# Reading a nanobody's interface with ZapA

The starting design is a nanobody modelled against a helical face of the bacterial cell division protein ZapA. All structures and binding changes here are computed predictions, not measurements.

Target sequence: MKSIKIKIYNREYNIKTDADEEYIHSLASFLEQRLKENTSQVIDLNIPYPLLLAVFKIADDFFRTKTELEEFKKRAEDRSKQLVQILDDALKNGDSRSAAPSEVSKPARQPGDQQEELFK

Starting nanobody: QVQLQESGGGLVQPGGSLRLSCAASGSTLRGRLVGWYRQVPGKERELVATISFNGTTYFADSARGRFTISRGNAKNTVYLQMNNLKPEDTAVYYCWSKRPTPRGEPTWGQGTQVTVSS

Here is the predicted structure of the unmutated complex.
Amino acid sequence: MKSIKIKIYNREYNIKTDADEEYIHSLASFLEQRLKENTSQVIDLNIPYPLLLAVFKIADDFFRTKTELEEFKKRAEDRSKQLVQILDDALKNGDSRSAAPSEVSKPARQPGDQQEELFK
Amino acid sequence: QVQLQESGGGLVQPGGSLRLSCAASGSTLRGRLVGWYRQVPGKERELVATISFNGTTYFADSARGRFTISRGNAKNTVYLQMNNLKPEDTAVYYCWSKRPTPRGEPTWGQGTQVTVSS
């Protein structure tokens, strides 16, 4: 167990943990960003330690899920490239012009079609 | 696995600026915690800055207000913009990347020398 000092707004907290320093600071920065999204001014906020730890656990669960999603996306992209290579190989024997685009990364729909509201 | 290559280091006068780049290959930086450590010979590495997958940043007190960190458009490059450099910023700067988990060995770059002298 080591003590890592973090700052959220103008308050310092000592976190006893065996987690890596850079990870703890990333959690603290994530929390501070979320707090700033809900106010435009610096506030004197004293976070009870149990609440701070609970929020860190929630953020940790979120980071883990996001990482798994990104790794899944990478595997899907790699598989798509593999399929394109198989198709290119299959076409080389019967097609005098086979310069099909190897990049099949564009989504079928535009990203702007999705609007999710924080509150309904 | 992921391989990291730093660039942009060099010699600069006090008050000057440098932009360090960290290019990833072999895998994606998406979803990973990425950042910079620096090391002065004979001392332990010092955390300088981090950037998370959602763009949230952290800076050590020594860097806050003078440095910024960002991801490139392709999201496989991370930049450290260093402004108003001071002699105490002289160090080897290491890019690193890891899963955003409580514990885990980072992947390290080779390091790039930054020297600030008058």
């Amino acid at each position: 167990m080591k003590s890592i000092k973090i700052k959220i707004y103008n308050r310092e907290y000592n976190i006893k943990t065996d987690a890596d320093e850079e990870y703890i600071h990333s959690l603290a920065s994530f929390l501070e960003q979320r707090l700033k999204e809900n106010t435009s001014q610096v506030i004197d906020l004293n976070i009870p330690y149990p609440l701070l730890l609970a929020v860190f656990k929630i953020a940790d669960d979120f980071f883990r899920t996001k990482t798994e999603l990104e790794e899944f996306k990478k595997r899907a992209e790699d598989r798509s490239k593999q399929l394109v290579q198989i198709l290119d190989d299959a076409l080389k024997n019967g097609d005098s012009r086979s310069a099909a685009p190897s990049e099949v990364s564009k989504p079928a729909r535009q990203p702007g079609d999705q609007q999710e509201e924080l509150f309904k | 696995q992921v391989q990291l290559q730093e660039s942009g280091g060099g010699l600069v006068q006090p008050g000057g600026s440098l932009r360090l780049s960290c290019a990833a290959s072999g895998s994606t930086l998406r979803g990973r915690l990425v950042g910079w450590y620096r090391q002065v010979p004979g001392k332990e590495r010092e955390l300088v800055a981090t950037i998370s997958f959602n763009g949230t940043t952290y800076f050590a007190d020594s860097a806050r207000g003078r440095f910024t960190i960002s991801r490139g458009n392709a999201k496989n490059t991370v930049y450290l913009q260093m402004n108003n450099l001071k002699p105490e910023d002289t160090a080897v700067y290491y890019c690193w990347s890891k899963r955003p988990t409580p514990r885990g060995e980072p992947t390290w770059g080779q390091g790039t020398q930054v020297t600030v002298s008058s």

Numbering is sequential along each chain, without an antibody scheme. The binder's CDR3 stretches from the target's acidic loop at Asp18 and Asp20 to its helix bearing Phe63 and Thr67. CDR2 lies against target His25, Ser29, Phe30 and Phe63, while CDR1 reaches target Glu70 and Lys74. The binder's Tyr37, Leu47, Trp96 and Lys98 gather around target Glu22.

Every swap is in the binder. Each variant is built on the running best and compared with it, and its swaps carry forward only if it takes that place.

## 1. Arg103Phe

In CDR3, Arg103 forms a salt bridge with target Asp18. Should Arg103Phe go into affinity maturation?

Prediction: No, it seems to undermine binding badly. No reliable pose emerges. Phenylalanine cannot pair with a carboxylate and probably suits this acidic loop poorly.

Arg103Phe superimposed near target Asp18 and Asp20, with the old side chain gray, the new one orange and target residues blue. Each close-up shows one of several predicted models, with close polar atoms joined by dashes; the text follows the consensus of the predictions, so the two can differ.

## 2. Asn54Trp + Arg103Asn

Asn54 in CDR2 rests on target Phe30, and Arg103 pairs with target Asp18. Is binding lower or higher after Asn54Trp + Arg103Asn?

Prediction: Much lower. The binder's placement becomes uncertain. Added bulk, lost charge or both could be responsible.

○ ○ ○ ○

▸ Problem to work on
Report every line containing the string "MKSIKIKIYNREYNIKTDADEEYIHSLASFLEQRLKENTSQVIDLNIPYPLLLAVFKIADDFFRTKTELEEFKKRAEDRSKQLVQILDDALKNGDSRSAAPSEVSKPARQPGDQQEELFK" in the material.

▸ Response for this exercise
Target sequence: MKSIKIKIYNREYNIKTDADEEYIHSLASFLEQRLKENTSQVIDLNIPYPLLLAVFKIADDFFRTKTELEEFKKRAEDRSKQLVQILDDALKNGDSRSAAPSEVSKPARQPGDQQEELFK
Amino acid sequence: MKSIKIKIYNREYNIKTDADEEYIHSLASFLEQRLKENTSQVIDLNIPYPLLLAVFKIADDFFRTKTELEEFKKRAEDRSKQLVQILDDALKNGDSRSAAPSEVSKPARQPGDQQEELFK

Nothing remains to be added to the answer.